Loss of power means the RPMs have dropped, which means the propellor has slowed, which means thrust and lift have dropped as well. Engine roughness means the RPMs may be inconsistent, there may be "backfires," the vibrations might feel unusual. Why might the power drop or vary without a change in throttle? The four-stroke cycle isn't working properly. But why? Perhaps...
- the mixture is too lean (not enough fuel to burn). Adjust the mixture to be richer. Apply carb heat if carb ice is suspected. Switch tanks in case of a blocked fuel line. Turn on boost pump in case of a failed fuel pump.
- moisture in the fuel. Hopefully a thorough preflight included testing the fuel at all sump points and draining of any evident moisture, and so there's a very limited bit of moisture to endure; stay sharp for further problems and land if it doesn't resolve quickly.
- ignition isn't working right (fuel isn't getting burned completely). Check the ammeter for load. Land and check for fouled sparkplugs or loose wires. With great caution, a magneto test could be performed in flight to confirm.

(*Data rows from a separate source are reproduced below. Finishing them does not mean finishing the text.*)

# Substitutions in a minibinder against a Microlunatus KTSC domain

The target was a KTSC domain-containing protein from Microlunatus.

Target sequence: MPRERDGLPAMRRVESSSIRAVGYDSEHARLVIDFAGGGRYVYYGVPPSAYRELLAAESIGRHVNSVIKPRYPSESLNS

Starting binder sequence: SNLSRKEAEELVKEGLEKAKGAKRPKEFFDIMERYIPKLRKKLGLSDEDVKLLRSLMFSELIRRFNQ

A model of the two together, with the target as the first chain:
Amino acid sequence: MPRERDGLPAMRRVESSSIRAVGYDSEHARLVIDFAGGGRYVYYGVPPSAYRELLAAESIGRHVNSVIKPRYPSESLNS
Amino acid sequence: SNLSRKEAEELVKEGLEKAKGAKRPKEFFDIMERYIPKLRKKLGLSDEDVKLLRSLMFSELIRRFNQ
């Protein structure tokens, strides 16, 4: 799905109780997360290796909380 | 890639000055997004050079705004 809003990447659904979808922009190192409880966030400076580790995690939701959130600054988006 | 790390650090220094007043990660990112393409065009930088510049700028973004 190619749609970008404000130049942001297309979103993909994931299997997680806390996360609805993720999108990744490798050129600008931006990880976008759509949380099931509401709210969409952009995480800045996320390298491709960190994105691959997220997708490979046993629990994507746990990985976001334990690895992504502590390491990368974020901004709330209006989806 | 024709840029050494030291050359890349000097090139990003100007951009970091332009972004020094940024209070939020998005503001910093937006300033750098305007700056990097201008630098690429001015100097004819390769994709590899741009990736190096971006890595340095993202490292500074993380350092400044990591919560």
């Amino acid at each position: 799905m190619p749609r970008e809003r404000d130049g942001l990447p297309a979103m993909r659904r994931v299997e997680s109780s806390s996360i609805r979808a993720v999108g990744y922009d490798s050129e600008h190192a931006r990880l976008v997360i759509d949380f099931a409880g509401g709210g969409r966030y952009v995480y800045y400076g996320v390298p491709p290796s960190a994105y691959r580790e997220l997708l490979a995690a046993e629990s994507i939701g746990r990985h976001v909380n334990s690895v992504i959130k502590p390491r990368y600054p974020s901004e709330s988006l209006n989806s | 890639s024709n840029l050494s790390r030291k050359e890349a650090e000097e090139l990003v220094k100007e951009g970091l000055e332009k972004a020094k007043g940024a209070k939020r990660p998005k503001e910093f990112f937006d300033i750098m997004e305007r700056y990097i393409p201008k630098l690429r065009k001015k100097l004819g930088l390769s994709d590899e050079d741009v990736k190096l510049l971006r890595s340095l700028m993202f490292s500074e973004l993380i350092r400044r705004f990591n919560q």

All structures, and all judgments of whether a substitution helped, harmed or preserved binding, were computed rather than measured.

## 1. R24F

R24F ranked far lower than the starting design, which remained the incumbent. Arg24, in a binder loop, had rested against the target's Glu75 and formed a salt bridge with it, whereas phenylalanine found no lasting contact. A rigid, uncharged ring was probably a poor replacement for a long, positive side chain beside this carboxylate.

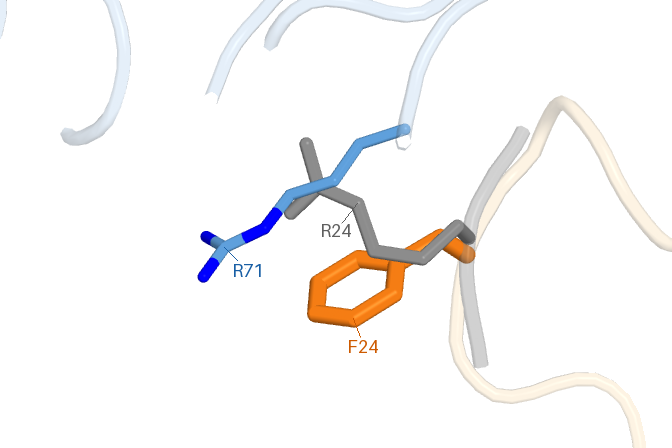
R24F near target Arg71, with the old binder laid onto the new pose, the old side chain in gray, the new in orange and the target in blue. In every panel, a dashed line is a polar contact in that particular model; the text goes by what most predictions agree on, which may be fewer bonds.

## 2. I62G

- detonation may be occurring (fuel is being burned at the wrong part of the cycle). This happens when junk has built up within the cylinder that ignites before the spark is provided. It can be a sign of engine wear or flight under taxing conditions (too long at too rich a mixture).
- engine wear (insufficient lubrication). Check oil pressure and temperature.
These are situations, explanations and corrective measures discussed in the book for general background. The POH and aircraft manual will provide checklists for abnormal and emergency procedures that should be used when symptoms manifest.
Overheating leads to engine damage. The engine is cooled by air (externally) and by oil (internally). A nose-high attitude typically limits the airflow through the cowling and baffles and over the engine. Lowering the attitude (climbing more slowly, or descending) will help by increasing airflow. High power settings lead to higher oil temperatures The oil system is diagnosed using two measures: temperature and pressure. Pressure will rise to normal operating range soon after startup, though may take a little longer in cold weather. Pressure that's too low may indicate a leak; pressure that's too high may indicate a blockage. Temperature rises more gradually, and typically too-high temperature is the only concern, which could indicate low oil levels or an overheating engine. Part of the oil circulation includes routing through an area that allows heat to bleed off before re-entering the engine. And of course during preflight you checked to see that the air intakes and exhaust were clear, that the oil level was good, and that there were no obvious leaks.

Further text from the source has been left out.